On peut supposer que le directeur de Nissan a été influencé par l’attitude du PDG de Renault, Louis Schweitzer, auquel des associations de défense de la langue française ont décerné, en 1999, le "Prix de la Carpette anglaise" pour avoir imposé l’usage de l’anglais dans les comptes rendus des réunions de direction de son entreprise.
En y regardant de plus près, l’anglais apparaît effectivement comme un programme inachevé dans lequel un bogue en cache un autre. Un temps démesuré est nécessaire pour en tirer toutes les ressources alors que la question de rentabilité est omniprésente.
Dès 1711, Jonathan Swift avait éprouvé le désir de le simplifier. En 1850, dans une lettre à J. Forster, Charles Dickens écrivait : "La difficulté d’écrire l’anglais m’est extrêmement ennuyeuse. Ah, mon Dieu ! si l’on pouvait toujours écrire cette belle langue de France !" Il ne pouvait certes se douter que Colette (1873-1954) écrirait plus tard : "C’est une langue bien difficile que le français. A peine écrit-on depuis quarante-cinq ans qu’on commence à s’en apercevoir" !...

Georges Bernard Shaw (1856-1950) avait reconnu l’impossibilité de rendre l’anglais simple et logique, en somme, d’en faire une version sans bogues. Sa tentative d’en réformer l’alphabet fut vaine. Des études récentes ont par ailleurs montré que c’est aux États-Unis qu’apparaît le taux le plus élevé de dyslexie en raison de la complexité graphique et phonétique de l’alphabet de l’anglais.

Bien qu’approuvé par Winston Churchill et par le gouvernement anglais, le projet d’anglais simplifié présenté par C. K. Ogden, d’abord en 1929 sous le nom de "Panoptic English" avec un vocabulaire de 500 mots de base, puis en 1935 sous le nom de "Basic English" avec 850 mots, a échoué comme tous les projets de simplification de langues nationales, en particulier le français, l’allemand et l’espagnol. Les travaux sur le Basic English ont néanmoins été mis à profit pour jouer le rôle d’attape-nigauds en donnant une fausse apparence de simplicité à l’anglais. En fait, le vocabulaire de 850 mots courants de l’anglais a 21120 sens, ce qui fait en moyenne 25 sens par mot ! La conjugaison comporte 283 verbes irréguliers. Les idiotismes sont innombrables.

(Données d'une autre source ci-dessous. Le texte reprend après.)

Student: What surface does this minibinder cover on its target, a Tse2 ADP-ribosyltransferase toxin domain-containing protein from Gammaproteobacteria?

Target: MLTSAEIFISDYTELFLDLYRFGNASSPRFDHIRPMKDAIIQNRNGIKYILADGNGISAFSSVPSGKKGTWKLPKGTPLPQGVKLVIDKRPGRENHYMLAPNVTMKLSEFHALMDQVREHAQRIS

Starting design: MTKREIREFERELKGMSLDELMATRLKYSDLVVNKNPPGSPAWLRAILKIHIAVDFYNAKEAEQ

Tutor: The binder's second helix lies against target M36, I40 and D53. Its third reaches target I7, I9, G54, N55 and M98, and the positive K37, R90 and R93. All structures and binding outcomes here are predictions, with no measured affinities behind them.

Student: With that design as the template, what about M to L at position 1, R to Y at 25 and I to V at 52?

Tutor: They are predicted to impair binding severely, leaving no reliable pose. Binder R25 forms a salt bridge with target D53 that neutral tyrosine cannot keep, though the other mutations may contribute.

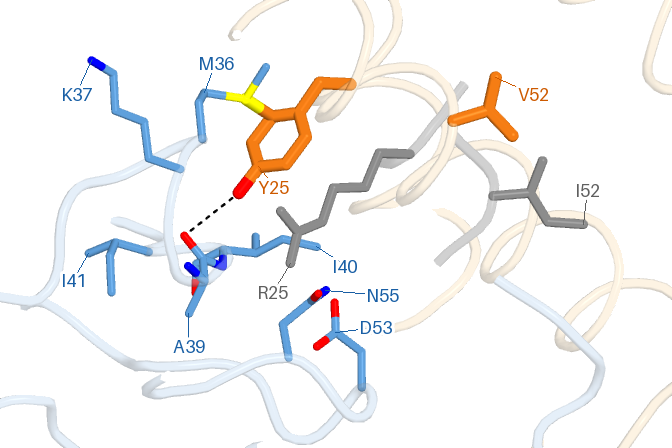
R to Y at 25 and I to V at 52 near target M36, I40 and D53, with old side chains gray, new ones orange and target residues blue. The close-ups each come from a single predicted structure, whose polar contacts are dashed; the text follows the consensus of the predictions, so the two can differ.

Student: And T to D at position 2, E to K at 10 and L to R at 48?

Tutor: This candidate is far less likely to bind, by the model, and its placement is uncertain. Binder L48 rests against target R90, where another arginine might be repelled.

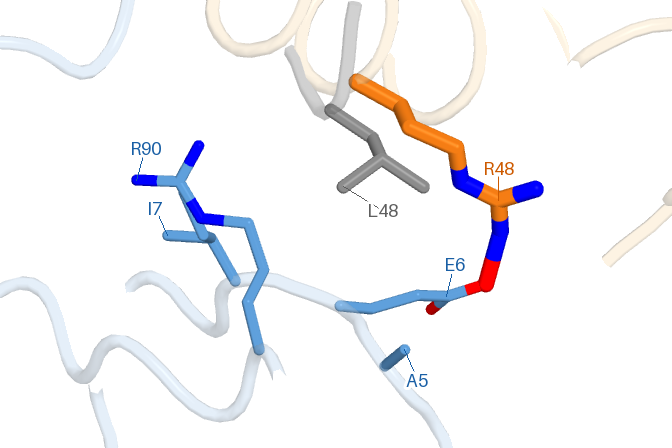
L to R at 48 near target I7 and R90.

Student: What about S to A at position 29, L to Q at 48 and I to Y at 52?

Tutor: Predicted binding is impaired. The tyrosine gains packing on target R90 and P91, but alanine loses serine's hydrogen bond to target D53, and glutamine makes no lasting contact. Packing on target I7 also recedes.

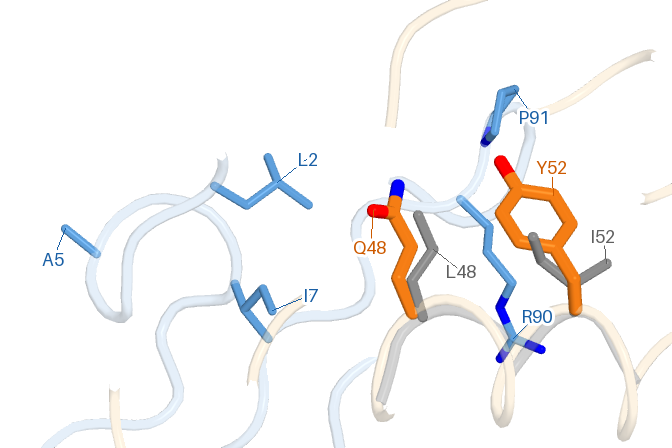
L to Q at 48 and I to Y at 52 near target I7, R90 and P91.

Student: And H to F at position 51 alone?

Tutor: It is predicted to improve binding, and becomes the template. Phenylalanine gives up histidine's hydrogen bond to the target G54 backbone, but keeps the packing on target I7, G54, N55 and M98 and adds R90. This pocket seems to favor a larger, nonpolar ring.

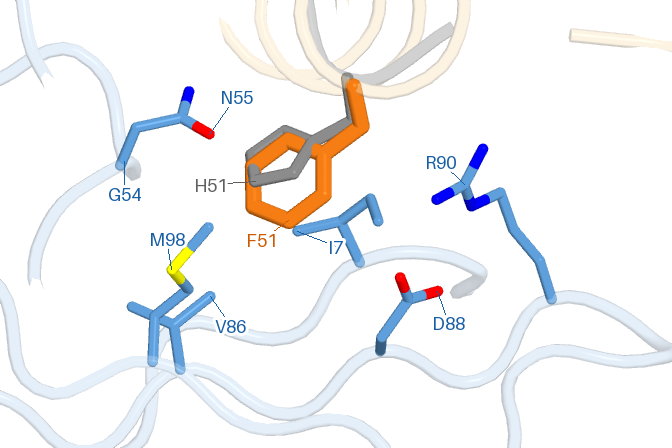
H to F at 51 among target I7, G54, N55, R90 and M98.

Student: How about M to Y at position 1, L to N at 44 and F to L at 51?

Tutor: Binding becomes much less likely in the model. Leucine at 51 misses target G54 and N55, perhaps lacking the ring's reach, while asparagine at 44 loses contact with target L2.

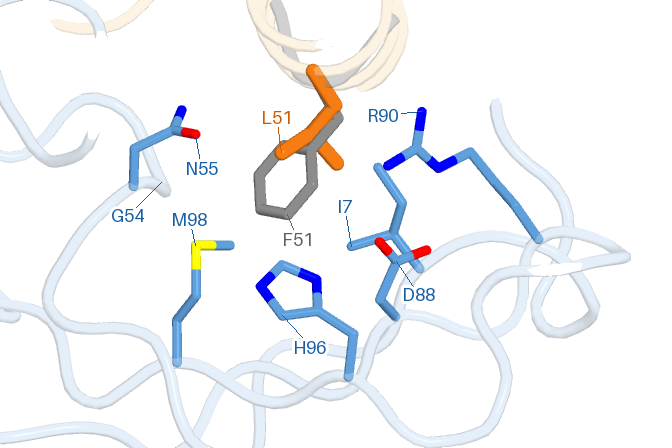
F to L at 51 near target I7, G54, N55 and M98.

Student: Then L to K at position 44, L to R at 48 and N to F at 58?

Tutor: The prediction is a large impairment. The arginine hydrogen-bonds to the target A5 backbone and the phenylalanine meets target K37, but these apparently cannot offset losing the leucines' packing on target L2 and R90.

Charles Durand, l’auteur de "La mise en place des monopoles du savoir" (voir au dos), qui a vécu près d’un quart de siècles aux États-Unis, au Canada et au Japon, écrit à juste titre : "L’anglais est donc la langue la plus facile à mal parler et cela se vérifie dans presque tous les pays du monde où l’anglais est largement utilisé avec les étrangers qui ne connaissent pas la langue du pays" (p. 43).
En 1924, 42 savants de l’Académie des Sciences avaient désigné l’espéranto comme un "chef d’oeuvre de logique et de simplicité". L’anglais se situe à l’opposé de cela.